**** Working data
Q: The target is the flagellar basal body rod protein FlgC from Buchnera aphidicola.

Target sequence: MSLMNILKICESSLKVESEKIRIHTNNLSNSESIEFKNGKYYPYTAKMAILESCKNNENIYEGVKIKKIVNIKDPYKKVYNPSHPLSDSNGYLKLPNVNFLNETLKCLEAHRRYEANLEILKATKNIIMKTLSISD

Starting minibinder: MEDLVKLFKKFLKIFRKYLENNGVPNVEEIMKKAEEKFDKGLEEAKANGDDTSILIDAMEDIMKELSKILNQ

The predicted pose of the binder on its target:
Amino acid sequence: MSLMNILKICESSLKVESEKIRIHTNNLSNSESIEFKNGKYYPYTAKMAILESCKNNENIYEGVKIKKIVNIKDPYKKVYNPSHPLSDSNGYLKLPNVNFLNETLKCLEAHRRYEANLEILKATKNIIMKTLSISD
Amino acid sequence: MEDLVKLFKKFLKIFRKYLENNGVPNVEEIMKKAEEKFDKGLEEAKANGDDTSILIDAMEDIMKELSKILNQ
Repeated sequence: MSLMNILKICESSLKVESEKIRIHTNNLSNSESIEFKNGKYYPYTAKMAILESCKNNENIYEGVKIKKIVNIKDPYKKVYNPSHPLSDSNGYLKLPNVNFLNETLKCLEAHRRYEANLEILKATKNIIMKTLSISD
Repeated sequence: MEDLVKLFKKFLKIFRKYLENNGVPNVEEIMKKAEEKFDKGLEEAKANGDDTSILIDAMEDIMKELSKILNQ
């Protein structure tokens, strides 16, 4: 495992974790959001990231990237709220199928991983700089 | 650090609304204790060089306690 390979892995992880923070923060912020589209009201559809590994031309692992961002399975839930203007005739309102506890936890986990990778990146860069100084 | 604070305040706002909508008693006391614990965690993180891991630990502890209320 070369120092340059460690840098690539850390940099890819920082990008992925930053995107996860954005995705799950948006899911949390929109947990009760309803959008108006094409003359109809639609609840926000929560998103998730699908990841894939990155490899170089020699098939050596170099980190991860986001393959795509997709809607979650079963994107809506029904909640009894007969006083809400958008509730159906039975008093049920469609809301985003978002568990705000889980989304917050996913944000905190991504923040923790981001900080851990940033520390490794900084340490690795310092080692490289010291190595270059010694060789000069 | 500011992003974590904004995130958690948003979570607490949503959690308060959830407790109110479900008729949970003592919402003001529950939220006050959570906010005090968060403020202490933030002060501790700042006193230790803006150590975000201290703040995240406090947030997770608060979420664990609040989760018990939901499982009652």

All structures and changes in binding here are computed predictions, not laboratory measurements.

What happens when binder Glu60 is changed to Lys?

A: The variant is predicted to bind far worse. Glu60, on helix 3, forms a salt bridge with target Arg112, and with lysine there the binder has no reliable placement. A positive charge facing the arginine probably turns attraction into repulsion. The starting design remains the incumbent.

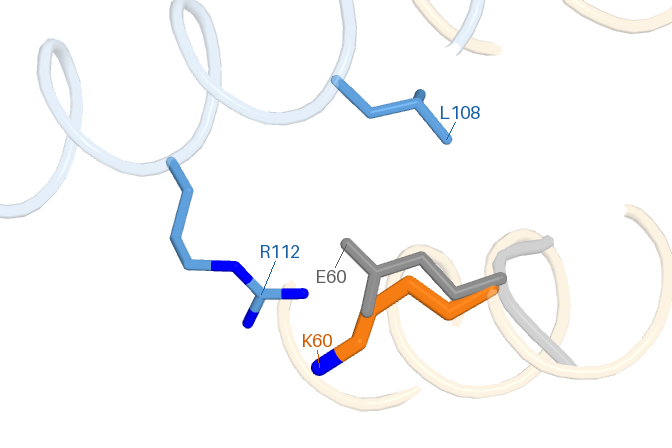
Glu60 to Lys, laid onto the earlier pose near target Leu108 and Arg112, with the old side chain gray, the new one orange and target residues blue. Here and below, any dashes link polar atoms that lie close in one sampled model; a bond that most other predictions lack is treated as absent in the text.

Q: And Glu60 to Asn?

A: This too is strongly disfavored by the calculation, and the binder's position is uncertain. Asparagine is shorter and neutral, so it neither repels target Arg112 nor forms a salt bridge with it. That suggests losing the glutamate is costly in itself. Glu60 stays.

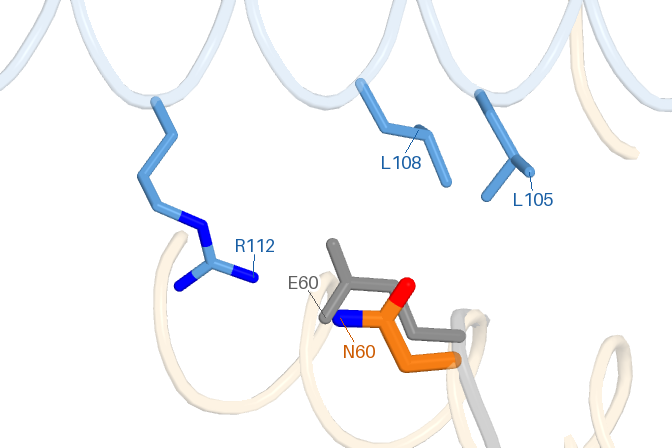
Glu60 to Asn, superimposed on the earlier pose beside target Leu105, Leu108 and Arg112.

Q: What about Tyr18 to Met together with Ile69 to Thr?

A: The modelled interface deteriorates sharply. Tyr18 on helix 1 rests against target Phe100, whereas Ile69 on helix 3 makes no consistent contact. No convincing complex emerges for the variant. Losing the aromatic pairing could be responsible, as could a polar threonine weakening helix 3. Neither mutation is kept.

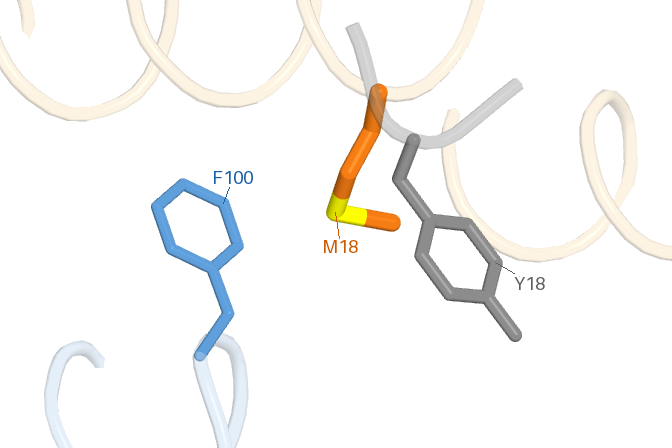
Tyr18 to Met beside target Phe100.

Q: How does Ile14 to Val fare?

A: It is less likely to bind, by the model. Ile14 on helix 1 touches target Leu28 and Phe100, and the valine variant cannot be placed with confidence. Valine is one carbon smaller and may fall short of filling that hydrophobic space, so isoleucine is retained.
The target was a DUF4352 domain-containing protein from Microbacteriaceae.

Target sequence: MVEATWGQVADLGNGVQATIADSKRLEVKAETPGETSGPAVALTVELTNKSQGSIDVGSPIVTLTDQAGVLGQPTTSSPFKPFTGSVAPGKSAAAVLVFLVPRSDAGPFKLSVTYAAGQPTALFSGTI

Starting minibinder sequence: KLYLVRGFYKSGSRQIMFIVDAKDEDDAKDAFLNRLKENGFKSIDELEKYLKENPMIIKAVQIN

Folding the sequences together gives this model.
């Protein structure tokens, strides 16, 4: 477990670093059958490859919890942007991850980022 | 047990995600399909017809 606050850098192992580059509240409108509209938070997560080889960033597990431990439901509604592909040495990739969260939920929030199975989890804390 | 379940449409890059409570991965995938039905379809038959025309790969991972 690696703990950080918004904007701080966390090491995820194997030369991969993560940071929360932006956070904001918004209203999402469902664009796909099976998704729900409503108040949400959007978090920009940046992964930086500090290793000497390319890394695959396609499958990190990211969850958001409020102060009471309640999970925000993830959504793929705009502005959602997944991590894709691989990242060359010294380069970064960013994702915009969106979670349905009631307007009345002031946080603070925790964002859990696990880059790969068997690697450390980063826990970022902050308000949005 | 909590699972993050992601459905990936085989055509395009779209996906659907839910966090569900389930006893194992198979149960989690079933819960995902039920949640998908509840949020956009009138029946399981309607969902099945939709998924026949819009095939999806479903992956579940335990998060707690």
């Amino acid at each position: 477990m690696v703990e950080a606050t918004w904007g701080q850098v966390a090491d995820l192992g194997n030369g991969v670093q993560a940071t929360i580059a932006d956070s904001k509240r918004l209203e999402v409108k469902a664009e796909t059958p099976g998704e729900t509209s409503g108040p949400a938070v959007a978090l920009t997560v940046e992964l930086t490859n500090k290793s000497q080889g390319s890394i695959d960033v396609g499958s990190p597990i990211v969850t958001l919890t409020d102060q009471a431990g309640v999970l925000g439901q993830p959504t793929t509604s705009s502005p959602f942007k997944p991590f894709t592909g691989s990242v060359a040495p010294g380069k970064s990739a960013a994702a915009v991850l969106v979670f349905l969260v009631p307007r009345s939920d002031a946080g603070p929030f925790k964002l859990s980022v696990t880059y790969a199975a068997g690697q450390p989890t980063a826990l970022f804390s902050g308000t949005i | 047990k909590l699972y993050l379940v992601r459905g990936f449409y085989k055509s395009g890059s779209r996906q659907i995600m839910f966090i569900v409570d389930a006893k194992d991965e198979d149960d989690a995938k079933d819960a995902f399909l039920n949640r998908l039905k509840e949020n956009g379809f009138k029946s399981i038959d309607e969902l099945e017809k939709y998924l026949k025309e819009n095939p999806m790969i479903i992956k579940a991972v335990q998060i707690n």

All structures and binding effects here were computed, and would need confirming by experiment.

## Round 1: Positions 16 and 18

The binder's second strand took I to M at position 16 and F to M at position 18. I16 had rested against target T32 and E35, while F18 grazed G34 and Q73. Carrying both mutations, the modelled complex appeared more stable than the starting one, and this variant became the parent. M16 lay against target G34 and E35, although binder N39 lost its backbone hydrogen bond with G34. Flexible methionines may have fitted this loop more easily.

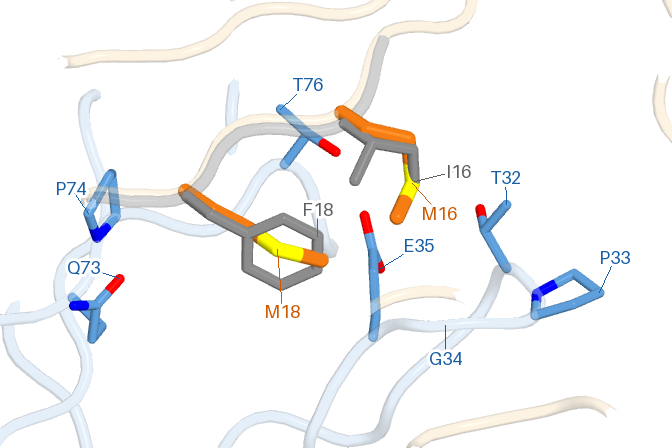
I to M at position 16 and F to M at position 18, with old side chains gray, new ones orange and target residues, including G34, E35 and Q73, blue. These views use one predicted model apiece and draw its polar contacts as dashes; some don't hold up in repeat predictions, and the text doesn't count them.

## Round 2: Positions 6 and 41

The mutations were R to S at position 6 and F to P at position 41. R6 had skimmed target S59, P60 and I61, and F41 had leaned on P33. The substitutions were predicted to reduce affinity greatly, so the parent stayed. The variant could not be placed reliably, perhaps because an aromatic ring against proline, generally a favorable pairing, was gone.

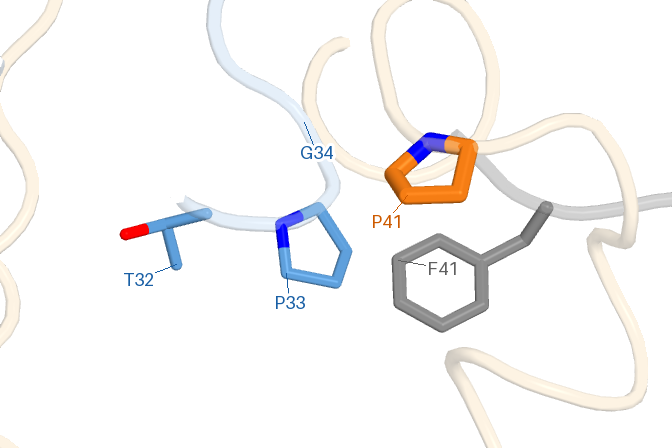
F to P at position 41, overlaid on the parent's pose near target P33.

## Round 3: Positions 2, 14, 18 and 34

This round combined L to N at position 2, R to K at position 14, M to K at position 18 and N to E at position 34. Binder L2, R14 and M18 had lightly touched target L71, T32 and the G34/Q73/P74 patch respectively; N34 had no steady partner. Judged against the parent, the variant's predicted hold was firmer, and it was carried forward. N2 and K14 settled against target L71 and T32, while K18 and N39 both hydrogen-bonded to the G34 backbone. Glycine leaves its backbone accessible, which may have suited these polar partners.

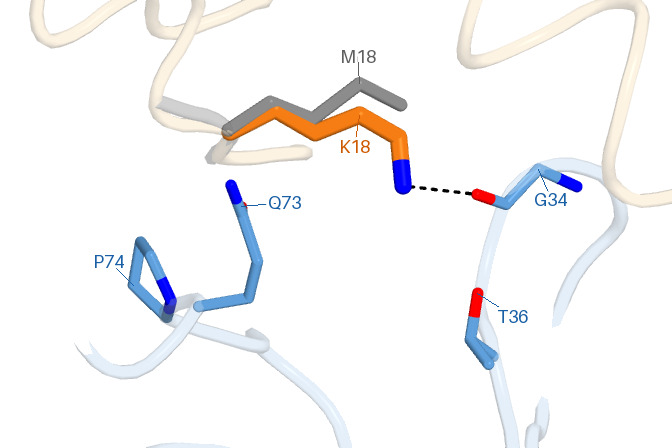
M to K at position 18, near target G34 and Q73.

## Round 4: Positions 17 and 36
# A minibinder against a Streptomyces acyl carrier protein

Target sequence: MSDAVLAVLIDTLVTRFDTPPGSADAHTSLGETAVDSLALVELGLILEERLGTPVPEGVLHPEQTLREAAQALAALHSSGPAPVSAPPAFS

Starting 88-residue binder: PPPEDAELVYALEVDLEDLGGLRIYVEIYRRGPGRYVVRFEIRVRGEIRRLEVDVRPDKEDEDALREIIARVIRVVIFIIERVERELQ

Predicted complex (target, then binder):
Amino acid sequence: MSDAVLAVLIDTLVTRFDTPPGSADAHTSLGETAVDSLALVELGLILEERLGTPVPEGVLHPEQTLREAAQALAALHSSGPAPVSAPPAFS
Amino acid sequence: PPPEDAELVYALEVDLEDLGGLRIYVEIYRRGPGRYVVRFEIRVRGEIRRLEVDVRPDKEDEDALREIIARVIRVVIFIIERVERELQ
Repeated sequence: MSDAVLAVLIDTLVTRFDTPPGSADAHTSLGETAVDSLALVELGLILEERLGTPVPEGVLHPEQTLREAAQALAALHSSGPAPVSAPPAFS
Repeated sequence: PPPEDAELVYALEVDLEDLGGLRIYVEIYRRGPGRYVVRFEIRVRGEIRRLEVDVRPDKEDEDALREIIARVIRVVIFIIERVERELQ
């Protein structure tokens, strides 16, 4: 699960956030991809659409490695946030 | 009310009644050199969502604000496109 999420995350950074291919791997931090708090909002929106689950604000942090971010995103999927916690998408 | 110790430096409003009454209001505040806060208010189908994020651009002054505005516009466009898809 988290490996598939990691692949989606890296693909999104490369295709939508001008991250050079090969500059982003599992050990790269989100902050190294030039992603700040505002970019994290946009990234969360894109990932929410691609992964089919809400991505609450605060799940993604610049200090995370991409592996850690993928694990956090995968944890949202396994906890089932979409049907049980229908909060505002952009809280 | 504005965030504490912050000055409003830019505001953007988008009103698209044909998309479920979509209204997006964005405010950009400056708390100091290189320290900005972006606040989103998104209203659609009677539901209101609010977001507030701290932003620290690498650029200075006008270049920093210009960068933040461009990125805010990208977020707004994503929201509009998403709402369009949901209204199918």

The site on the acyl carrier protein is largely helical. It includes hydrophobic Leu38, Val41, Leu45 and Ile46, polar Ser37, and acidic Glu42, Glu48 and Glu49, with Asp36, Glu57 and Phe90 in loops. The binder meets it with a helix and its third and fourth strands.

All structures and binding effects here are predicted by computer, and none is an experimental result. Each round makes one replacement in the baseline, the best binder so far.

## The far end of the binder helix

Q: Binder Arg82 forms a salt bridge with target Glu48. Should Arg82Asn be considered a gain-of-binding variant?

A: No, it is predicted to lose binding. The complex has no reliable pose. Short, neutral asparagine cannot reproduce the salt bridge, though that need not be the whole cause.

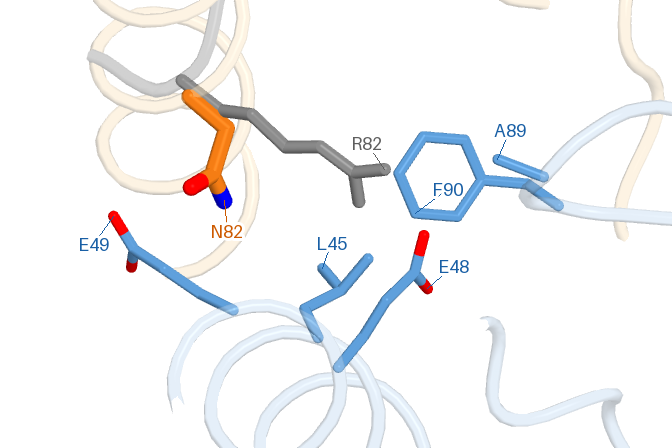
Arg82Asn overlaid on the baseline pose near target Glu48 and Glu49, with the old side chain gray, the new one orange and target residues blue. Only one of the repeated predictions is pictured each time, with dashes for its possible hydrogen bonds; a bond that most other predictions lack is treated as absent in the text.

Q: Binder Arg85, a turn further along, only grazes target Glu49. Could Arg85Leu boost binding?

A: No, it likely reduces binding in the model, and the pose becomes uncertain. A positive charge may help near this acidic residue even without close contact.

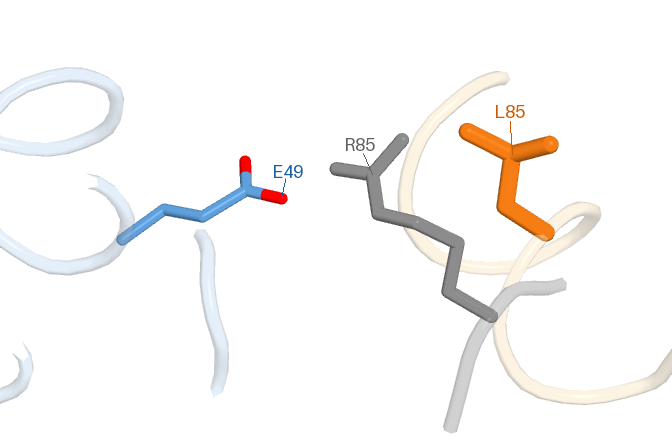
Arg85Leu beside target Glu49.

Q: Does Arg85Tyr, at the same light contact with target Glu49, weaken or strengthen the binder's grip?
********
Write down exactly what the lines above say, from the line holding "## Round 1: Positions 16 and 18" through the line holding "## Round 3: Positions 2, 14, 18 and 34", and nothing more. Do not copy the pictures.

## Round 1: Positions 16 and 18

The binder's second strand took I to M at position 16 and F to M at position 18. I16 had rested against target T32 and E35, while F18 grazed G34 and Q73. Carrying both mutations, the modelled complex appeared more stable than the starting one, and this variant became the parent. M16 lay against target G34 and E35, although binder N39 lost its backbone hydrogen bond with G34. Flexible methionines may have fitted this loop more easily.

I to M at position 16 and F to M at position 18, with old side chains gray, new ones orange and target residues, including G34, E35 and Q73, blue. These views use one predicted model apiece and draw its polar contacts as dashes; some don't hold up in repeat predictions, and the text doesn't count them.

## Round 2: Positions 6 and 41

The mutations were R to S at position 6 and F to P at position 41. R6 had skimmed target S59, P60 and I61, and F41 had leaned on P33. The substitutions were predicted to reduce affinity greatly, so the parent stayed. The variant could not be placed reliably, perhaps because an aromatic ring against proline, generally a favorable pairing, was gone.

F to P at position 41, overlaid on the parent's pose near target P33.

## Round 3: Positions 2, 14, 18 and 34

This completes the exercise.